Devil Sugar

Four decades ago, a healthy alternative to sugar was introduced into our food supply: fructose. I remember being told that, because it was the natural sweetening in fruit, it was far superior to refined sugar. Now we all know about the evils of high fructose corn syrup. Some soft drink manufacturers have gone back to sugar. And, for the really health conscious, guava nectar has found its way into food. I was told by a young woman selling sweets at our local farmers market that guava nectar is totally natural and healthy and nothing like sugar or high fructose corn syrup. This despite the fact that guava nectar is refined using the same process that produces high fructose corn syrup and consists primarily of fructose.

For perhaps a decade now it’s been generally known that both sucrose (that is, refined sugar) and fructose are bad for your health. Recent research has made the story even worse. That tale is told in a recent article in the New York Times by Gary Taubes, the man who some years ago brought to the mainstream press the idea that the bad reputation of saturated fat was probably wrong.

The first thing to know is that both sucrose and high fructose corn syrup are a combination of glucose and fructose, both of which are carbohydrates. A sucrose molecule consists of a glucose molecule attached to a fructose molecule. In high fructose corn syrup, the molecules aren’t attached and there’s more fructose than glucose. You will no doubt recall that glucose, once in you blood stream, is called blood sugar. Starches are the principal (although not the only) delivery system for glucose—starch molecules are essentially strings of glucose molecules.

You will also no doubt recall that glucose as blood sugar stimulates the release of insulin, which in turn regulates glucose and other aspects of energy metabolism. Fructose, on the other hand, does not stimulate insulin release.
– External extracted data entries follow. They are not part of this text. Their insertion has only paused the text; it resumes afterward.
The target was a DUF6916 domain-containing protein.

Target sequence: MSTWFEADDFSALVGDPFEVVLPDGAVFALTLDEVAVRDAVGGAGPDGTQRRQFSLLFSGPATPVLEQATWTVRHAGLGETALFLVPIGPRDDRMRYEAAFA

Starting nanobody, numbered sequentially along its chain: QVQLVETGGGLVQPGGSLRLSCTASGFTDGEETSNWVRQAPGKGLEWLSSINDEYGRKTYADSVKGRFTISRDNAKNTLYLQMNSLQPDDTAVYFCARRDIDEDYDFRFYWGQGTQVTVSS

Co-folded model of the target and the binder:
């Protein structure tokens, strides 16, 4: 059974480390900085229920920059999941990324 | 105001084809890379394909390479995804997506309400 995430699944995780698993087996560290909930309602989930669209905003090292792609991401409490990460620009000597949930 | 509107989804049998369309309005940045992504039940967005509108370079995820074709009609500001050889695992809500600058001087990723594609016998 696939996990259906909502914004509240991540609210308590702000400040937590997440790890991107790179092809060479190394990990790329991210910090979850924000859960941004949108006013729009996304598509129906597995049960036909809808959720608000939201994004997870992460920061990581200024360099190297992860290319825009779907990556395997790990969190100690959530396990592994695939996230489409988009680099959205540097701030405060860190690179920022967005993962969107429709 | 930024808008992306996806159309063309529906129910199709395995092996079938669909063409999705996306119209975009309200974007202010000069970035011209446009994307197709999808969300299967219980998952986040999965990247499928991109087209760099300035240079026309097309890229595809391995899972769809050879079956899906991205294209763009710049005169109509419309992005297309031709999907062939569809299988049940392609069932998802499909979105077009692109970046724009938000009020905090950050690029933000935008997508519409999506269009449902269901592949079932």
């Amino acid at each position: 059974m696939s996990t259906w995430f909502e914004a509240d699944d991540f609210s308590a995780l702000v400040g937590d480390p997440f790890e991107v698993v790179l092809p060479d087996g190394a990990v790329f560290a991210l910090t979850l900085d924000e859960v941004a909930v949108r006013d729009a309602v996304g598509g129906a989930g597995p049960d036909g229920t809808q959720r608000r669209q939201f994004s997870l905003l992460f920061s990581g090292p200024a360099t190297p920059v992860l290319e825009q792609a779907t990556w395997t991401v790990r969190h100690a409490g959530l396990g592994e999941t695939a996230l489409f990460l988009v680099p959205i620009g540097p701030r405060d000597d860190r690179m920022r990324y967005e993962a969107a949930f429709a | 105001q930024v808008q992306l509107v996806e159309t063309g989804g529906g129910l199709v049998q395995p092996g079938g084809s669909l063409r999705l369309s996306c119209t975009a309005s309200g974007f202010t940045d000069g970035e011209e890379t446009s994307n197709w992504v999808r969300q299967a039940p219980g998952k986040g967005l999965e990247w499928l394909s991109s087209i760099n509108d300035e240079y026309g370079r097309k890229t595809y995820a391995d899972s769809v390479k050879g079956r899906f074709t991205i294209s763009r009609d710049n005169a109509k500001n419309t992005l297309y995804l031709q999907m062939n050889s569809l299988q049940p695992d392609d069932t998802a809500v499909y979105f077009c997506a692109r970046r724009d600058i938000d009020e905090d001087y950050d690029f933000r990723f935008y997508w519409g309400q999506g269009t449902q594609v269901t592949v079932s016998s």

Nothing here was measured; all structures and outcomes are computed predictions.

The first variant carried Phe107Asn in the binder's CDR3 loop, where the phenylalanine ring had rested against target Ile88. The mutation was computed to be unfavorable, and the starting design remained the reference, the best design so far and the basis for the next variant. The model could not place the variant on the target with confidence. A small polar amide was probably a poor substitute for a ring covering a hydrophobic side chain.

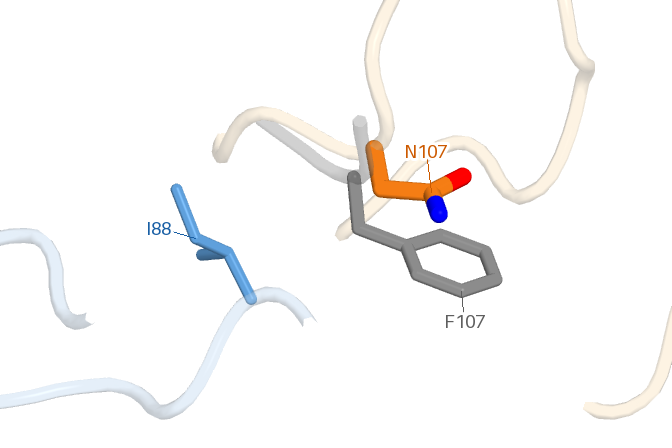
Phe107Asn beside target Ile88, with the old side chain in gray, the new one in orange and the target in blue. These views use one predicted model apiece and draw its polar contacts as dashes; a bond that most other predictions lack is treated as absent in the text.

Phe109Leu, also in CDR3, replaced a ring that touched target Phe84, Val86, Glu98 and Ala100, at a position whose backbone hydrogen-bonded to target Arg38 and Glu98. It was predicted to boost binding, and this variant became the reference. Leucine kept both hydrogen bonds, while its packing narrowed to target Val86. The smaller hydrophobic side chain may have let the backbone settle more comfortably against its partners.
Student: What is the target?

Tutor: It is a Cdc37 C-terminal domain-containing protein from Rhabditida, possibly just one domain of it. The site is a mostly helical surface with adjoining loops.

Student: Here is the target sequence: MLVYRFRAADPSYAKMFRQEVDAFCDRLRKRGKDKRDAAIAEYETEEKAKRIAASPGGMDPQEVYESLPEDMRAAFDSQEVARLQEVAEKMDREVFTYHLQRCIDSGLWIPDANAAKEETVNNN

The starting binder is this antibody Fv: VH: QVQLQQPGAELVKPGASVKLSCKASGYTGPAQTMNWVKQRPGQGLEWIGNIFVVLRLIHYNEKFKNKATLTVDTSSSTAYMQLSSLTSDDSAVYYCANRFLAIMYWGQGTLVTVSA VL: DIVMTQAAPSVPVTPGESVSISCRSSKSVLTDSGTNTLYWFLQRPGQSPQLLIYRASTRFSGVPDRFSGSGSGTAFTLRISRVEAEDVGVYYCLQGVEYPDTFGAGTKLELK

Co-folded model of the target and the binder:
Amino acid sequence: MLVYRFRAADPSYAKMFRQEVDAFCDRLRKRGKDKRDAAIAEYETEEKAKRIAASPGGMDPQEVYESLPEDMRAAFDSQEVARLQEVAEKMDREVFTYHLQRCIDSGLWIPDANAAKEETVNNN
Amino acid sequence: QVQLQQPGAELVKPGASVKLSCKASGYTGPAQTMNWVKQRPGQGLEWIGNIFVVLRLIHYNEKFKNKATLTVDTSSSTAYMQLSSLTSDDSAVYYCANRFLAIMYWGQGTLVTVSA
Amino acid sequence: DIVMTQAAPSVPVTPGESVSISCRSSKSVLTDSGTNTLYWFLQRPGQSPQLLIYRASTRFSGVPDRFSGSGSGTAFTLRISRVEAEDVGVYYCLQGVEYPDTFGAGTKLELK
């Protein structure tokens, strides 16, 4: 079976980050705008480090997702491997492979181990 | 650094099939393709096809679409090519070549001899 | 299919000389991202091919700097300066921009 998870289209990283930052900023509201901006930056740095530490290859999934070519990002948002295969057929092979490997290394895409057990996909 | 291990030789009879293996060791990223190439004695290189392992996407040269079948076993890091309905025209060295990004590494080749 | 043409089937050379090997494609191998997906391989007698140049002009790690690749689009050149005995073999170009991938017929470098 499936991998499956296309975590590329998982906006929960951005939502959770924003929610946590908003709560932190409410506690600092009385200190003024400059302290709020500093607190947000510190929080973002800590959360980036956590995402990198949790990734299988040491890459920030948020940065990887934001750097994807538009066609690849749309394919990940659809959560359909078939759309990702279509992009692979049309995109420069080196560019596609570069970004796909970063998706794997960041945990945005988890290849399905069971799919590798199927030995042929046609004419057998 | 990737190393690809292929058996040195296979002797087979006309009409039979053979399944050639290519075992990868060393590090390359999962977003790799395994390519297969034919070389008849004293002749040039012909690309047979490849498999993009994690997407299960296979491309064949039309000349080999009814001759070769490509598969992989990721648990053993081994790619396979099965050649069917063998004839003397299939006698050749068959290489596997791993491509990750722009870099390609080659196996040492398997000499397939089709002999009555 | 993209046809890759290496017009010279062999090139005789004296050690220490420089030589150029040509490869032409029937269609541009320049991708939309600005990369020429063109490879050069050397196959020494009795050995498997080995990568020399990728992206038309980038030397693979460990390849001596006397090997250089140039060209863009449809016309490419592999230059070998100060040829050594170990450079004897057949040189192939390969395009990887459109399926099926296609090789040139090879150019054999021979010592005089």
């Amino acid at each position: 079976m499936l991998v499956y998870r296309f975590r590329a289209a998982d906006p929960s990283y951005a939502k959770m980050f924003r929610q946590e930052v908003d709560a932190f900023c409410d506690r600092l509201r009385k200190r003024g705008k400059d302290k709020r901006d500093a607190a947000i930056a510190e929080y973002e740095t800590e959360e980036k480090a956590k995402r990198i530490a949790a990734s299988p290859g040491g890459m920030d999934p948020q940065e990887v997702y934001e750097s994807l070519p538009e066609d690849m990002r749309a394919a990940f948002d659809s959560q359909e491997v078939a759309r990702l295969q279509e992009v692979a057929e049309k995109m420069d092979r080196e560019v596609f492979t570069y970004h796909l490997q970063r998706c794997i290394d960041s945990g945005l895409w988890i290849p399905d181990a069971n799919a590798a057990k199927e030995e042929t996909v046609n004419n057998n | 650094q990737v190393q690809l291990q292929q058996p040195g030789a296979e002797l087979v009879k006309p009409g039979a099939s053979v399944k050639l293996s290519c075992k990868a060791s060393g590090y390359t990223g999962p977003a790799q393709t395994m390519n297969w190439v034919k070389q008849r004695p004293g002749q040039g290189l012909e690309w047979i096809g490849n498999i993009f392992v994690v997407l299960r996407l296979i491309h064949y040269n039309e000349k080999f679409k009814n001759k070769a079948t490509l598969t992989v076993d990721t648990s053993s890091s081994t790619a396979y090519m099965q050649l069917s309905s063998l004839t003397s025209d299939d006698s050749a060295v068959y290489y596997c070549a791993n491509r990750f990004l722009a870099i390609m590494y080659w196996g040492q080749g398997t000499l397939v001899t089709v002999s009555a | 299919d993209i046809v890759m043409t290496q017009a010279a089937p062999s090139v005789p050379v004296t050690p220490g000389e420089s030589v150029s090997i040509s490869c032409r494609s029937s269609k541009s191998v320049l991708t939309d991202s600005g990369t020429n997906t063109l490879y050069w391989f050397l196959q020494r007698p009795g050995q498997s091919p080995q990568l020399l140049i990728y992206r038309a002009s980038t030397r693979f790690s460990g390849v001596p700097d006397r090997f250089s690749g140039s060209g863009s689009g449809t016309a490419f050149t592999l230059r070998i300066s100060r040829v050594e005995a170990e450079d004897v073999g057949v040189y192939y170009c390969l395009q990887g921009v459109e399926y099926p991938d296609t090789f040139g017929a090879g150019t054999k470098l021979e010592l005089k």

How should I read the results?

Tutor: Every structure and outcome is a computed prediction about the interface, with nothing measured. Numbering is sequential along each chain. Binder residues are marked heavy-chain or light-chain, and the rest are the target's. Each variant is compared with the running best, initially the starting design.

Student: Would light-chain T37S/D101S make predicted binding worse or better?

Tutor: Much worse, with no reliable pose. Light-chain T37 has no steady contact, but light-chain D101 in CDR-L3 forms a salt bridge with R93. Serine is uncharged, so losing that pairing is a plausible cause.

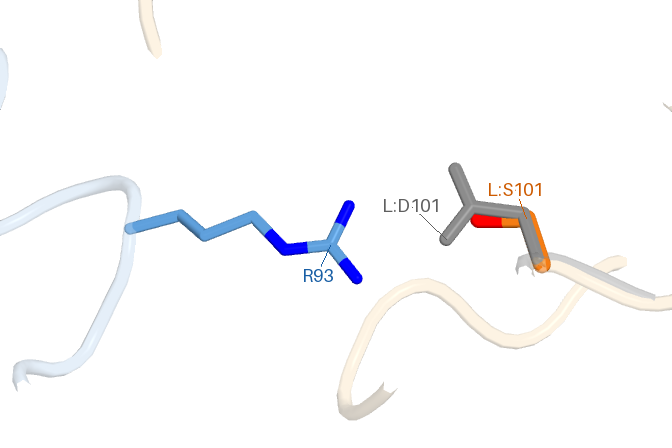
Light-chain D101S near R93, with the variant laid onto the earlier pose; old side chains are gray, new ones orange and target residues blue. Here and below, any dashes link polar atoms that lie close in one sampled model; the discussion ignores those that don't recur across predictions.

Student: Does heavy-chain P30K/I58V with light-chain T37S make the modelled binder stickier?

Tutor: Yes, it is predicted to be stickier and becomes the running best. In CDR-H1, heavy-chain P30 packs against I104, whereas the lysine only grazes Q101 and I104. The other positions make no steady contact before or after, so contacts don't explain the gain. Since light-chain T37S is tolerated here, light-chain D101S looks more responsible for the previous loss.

Instead, it is converted by the liver into saturated fatty acids that are stored in the liver until the body needs fuel for energy metabolism. And, no, the problem is not that fructose turns into saturated fat.
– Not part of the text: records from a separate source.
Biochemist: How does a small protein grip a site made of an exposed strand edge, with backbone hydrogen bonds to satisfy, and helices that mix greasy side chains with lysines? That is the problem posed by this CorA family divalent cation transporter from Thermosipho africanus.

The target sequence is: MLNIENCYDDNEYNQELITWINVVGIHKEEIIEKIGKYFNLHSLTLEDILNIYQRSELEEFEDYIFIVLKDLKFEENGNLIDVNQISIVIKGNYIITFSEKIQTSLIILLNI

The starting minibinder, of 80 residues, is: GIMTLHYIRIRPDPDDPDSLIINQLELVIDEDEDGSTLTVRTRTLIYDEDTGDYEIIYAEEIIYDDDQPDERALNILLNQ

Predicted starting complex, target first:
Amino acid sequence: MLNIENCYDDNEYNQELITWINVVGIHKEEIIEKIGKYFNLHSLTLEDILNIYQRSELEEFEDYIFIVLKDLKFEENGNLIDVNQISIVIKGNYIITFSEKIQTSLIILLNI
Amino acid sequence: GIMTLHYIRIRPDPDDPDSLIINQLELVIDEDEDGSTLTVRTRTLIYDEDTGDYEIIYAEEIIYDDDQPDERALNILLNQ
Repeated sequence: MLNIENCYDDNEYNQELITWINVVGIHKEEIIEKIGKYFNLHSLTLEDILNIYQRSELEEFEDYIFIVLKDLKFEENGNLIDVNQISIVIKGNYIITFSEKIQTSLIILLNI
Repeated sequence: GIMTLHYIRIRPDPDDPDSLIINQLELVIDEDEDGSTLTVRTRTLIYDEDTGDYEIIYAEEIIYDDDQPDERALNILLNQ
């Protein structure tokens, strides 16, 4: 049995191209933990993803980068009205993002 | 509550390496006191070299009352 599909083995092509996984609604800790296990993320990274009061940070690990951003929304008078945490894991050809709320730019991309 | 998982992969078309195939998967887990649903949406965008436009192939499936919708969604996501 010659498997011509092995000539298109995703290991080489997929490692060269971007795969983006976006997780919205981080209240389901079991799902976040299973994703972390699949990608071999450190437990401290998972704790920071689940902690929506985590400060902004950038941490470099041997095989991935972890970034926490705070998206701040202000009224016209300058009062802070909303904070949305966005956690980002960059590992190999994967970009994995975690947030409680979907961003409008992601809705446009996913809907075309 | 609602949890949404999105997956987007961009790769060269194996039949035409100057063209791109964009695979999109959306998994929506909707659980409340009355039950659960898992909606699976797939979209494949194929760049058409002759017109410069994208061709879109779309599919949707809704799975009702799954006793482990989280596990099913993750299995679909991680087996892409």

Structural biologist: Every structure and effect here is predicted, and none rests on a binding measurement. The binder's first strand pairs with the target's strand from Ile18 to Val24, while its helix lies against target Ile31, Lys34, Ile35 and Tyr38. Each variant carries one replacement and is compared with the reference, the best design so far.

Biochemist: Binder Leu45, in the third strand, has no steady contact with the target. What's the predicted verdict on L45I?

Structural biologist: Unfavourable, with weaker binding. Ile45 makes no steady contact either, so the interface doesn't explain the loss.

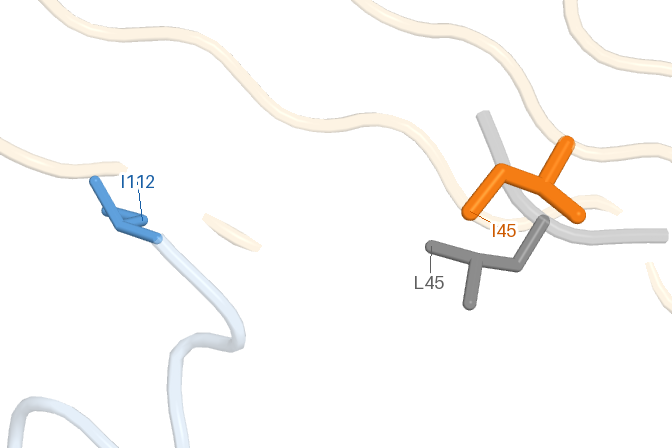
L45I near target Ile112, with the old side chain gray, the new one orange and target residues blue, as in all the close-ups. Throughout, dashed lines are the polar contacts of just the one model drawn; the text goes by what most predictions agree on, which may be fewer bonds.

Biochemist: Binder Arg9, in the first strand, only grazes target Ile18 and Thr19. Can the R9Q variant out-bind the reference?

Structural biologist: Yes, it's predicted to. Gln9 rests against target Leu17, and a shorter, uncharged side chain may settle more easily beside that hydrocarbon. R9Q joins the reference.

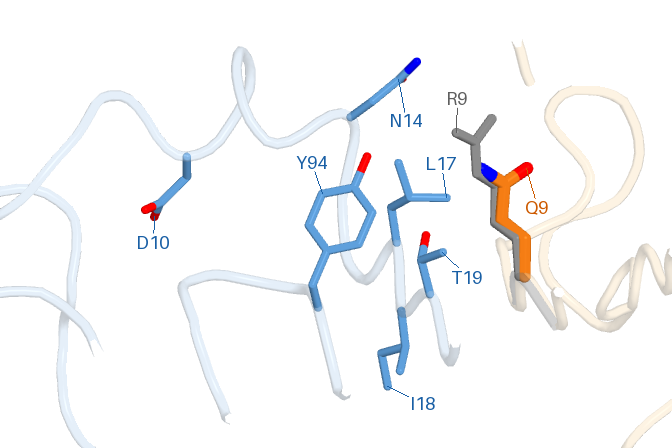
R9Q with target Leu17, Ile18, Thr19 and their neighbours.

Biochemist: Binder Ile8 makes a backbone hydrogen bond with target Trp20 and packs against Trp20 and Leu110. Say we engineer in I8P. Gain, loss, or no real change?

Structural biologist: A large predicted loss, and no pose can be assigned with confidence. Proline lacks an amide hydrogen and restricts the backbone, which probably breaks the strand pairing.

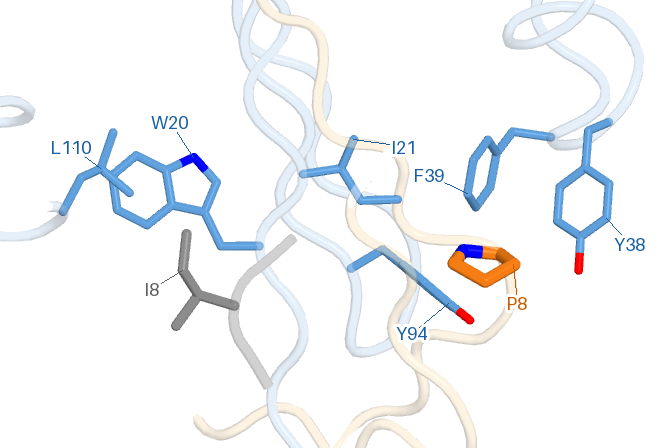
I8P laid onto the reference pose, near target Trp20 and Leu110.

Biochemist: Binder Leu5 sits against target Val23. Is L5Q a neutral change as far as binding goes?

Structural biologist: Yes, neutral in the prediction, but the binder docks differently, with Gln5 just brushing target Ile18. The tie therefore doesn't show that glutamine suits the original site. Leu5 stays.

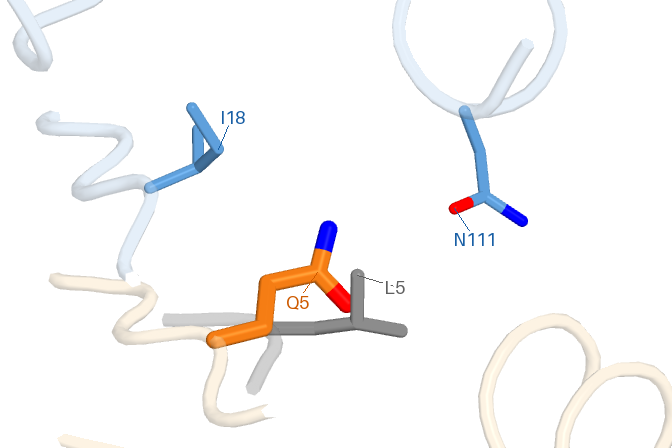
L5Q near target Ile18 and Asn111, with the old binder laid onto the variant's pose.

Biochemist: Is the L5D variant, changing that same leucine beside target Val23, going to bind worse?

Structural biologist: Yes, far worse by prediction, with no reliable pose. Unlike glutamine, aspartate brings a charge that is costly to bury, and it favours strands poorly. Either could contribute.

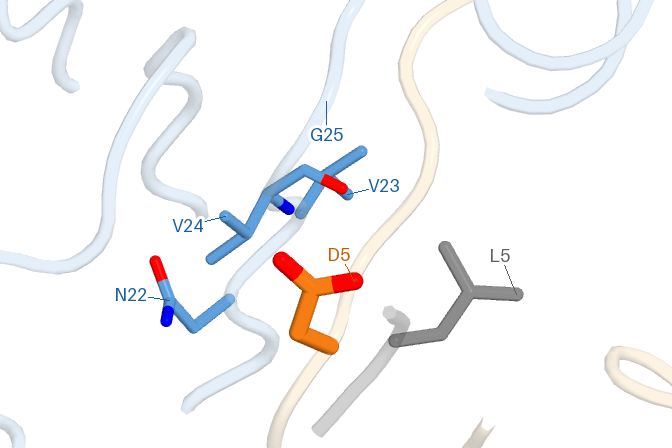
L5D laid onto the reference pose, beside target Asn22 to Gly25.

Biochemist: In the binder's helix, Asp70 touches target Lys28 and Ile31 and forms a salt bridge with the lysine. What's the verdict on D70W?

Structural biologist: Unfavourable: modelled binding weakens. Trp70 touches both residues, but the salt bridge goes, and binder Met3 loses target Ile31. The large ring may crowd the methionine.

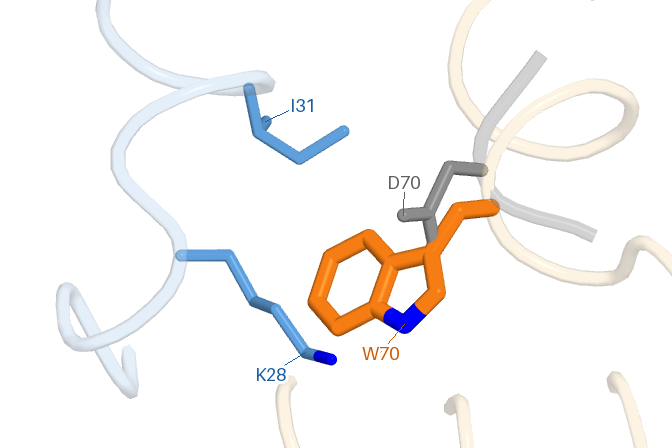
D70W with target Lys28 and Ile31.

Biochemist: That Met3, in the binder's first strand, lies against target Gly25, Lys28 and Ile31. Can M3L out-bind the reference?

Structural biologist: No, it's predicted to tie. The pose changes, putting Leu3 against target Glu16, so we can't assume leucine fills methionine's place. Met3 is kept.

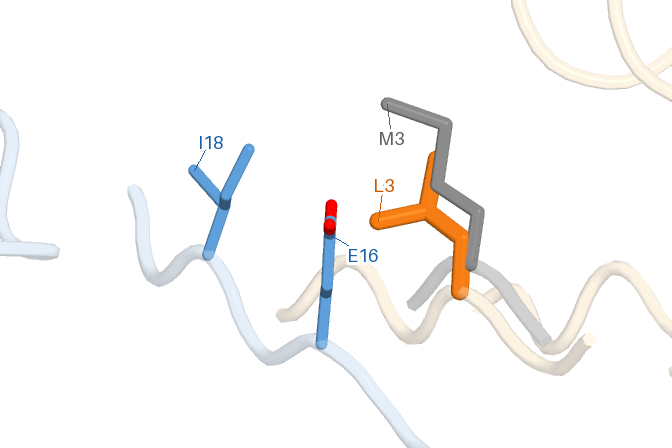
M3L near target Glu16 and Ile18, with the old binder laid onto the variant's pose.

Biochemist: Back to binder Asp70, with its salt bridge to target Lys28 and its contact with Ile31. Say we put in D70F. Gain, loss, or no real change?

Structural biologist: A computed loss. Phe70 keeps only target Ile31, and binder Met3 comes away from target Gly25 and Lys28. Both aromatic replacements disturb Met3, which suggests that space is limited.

The problem is that the body’s energy metabolism is disrupted. Researchers are now talking opening about not only obesity and diabetes resulting from this disruption, but all manner of heart disease and cancer too. Now, to be fair, I’m putting words in their mouth when I say that a disruption to the body’s energy metabolism results in all of these disease states because what the researchers talk about is fatty livers and elevated triglycerides and insulin as a growth factor and insulin resistance and metabolic syndrome and on and on. That is, they remain focused on single biochemical pathways to illness—focused on the one, not the many.

Bold scientists such as Dr. Robert Lustig of UC San Francisco refer to sugar and fructose as toxic. The critical point they want to make is that sugar and fructose don’t simply add empty calories to your diet. These molecules cause injury and illness. The scientists point to the rise in the rate of obesity and diabetes with the rise in the use of high fructose corn syrup over the past 40 years. They also point to the rise in heart disease and cancer at the beginning of the 20th Century with the rise in consumption of candy, soda, and other sweetened confections.

But the scientists do not dwell upon the fact that both were the result of strategies by the food industry. In other words, while courageous in calling sugar a toxin, the thinking seems to be that these greater consumption levels fell from the sky or were caused by bad eating habits or lack of information or addictive behavior. Rarely discussed is the essential need of industry to create foods to which people will be addicted through the use of chemicals such as the devil sugar. But I digress. For the moment.

Let’s pick up the thread of sugar and fructose as toxins. One of the things we’ve learned about toxins is that toxins are often less problematic when acting alone than when acting together. Those who point to the consumption of sugar and fructose as the cause of disease are carrying on in a long tradition of reductionist science that is now outdated.

So what other toxic exposures might there be that work in concert with the consumption of the devil sugar?

Recent research has, in an environment-wide association study of 266 chemicals, identified a handful that are, in combination, associated with type 2 diabetes. This is an improvement because it looks at the many as the cause. But still, its focus is on chemicals.

A recent example of the social determinants of health showed a positive effect of social cohesion in reducing the risk of stroke. And then, of course, there is the broader political economy of agricultural production and food manufacturing, where people work tirelessly to find ways to satisfy that essential industrial need to sell products.

It’s a good idea to avoid sugar and fructose—even if they’re natural—whatever that means exactly. But it’s foolish to think that resisting temptation is a good way to reduce complex environmental exposures that cause illness and injury. It is not the one, but the many that need to change.